Another highlight is Moroccan artist Amine al Gotaibi’s work Desert installed at the Ned. “The combination of his soulful work in copper and wool with David Chipperfield’s sublime reimagination of an existing building (the former Ministry of the Interior) is just perfection,” said Adamson.
No cultural excursion to Doha would be complete without outings to the I.M. Pei-designed Museum of Islamic Art, an instant landmark when it launched in 2008; the National Library, created by Rem Koolhaas/OMA (who’s also designing the Qatar Auto Museum, to be completed later this year), estimated to house a million rare books and manuscripts in a single sunlit space; and the striking new National Museum, designed by the French architect Jean Nouvel to resemble massive discs of “desert rose” crystal formations, the kind that occur naturally in the Arabian Desert.
Two more major museums are planned before the decade is out. Opening in 2029, the Lusail Museum—designed by the Swiss architecture firm Herzog & de Meuron—will hold one of the world’s most extensive collections of art, much of it from Qatar Museums’ holdings. And, in 2030, the Art Mill Museum will open, housed in a historic flour mill and designed by the Pritzker Prize-winning Chilean architect Alejandro Aravena.
Then there’s Richard Serra’s East-West/West-East (2014) near the village of Zekreet on the western shore of the peninsula (about an hour’s drive from Doha on the east coast).

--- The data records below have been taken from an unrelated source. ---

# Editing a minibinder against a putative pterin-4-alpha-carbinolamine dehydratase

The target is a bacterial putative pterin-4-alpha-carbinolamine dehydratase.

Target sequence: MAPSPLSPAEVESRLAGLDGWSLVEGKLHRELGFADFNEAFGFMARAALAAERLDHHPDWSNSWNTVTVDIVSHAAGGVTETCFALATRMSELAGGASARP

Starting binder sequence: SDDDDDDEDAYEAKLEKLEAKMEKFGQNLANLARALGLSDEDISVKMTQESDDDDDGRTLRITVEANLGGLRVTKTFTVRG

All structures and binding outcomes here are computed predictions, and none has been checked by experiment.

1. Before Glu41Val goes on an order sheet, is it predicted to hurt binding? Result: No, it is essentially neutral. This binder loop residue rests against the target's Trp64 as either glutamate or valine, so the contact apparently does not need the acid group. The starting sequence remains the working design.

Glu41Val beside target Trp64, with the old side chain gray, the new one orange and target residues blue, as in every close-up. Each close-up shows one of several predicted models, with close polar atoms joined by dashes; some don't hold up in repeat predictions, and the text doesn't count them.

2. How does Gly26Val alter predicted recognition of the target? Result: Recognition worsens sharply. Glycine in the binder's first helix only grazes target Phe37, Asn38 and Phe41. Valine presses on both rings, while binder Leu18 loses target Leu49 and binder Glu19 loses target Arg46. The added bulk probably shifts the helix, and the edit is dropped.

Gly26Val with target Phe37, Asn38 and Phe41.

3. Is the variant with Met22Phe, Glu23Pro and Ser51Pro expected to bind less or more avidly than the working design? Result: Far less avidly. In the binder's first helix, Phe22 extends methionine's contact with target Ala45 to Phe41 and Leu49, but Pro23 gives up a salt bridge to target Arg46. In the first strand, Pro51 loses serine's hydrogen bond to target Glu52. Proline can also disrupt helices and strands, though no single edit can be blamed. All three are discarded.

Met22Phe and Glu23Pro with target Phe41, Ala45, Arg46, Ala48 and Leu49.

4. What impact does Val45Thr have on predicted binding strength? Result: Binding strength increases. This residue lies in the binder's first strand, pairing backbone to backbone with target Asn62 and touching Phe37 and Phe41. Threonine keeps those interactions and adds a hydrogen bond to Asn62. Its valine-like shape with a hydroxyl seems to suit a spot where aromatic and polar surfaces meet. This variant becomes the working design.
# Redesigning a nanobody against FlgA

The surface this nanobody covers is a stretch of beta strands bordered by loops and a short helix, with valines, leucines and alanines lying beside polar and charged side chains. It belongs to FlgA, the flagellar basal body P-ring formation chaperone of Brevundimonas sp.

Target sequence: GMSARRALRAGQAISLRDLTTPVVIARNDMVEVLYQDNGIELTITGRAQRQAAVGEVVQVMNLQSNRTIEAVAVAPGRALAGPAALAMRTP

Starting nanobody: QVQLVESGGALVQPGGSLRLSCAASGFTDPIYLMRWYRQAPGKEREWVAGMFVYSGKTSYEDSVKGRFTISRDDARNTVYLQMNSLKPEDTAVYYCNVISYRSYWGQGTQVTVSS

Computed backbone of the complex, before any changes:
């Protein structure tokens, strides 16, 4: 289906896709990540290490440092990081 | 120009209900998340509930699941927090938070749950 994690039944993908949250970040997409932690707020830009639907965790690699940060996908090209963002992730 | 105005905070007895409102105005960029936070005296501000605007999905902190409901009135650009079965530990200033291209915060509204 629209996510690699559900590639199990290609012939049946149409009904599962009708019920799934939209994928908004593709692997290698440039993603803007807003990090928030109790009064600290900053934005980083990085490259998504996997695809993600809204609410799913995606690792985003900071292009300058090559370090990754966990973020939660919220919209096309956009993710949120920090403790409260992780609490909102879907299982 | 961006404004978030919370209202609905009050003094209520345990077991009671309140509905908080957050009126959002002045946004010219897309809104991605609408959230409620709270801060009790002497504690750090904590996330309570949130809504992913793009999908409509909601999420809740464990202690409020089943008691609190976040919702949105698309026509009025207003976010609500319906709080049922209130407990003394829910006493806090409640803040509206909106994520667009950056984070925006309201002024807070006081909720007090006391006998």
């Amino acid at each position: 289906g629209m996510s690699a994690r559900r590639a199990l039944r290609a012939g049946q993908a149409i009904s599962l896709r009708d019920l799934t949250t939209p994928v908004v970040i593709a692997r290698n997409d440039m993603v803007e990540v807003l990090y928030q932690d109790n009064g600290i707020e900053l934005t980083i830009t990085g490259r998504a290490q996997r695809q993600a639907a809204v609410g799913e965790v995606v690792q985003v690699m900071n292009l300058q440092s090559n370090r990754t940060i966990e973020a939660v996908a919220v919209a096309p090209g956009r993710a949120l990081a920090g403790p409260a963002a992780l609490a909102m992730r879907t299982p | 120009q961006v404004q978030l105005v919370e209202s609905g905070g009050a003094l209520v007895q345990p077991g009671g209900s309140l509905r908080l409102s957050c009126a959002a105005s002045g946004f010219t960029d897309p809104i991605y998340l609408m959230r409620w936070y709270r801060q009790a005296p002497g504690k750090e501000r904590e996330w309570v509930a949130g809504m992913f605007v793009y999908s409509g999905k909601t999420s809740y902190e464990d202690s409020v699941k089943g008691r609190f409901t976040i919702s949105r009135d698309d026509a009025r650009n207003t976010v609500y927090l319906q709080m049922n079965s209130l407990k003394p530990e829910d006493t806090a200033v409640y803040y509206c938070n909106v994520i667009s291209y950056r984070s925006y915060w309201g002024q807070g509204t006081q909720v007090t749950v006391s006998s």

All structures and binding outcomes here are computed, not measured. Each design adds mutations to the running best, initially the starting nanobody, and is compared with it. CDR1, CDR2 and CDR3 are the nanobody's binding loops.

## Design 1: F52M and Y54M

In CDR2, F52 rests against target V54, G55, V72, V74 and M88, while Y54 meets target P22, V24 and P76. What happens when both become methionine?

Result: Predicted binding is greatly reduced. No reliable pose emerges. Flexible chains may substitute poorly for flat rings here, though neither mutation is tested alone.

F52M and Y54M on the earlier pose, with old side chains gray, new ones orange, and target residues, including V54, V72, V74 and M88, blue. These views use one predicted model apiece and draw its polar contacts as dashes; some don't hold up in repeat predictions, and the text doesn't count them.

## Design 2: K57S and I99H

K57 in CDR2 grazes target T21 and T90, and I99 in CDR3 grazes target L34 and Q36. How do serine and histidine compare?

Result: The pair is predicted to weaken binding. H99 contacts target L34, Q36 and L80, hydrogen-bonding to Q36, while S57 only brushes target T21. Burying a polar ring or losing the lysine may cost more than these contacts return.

Its four monumental Cor-Ten plates jut out of the sand like relics of a future civilization, in keeping with the cryptic austerity of the surrounding terrain.
There’s no denying these are exhilarating times for Qatar’s art and design scene, bolstered by the royal family’s largesse and a long history of expert craftsmanship. “Now that we have this success behind us and people know what Design Doha is,” reflected Adamson, “I think it will be possible to do something still more ambitious… I think the Arab region is now positioned to assume not just a more active, but in fact a leadership role in the global design conversation.”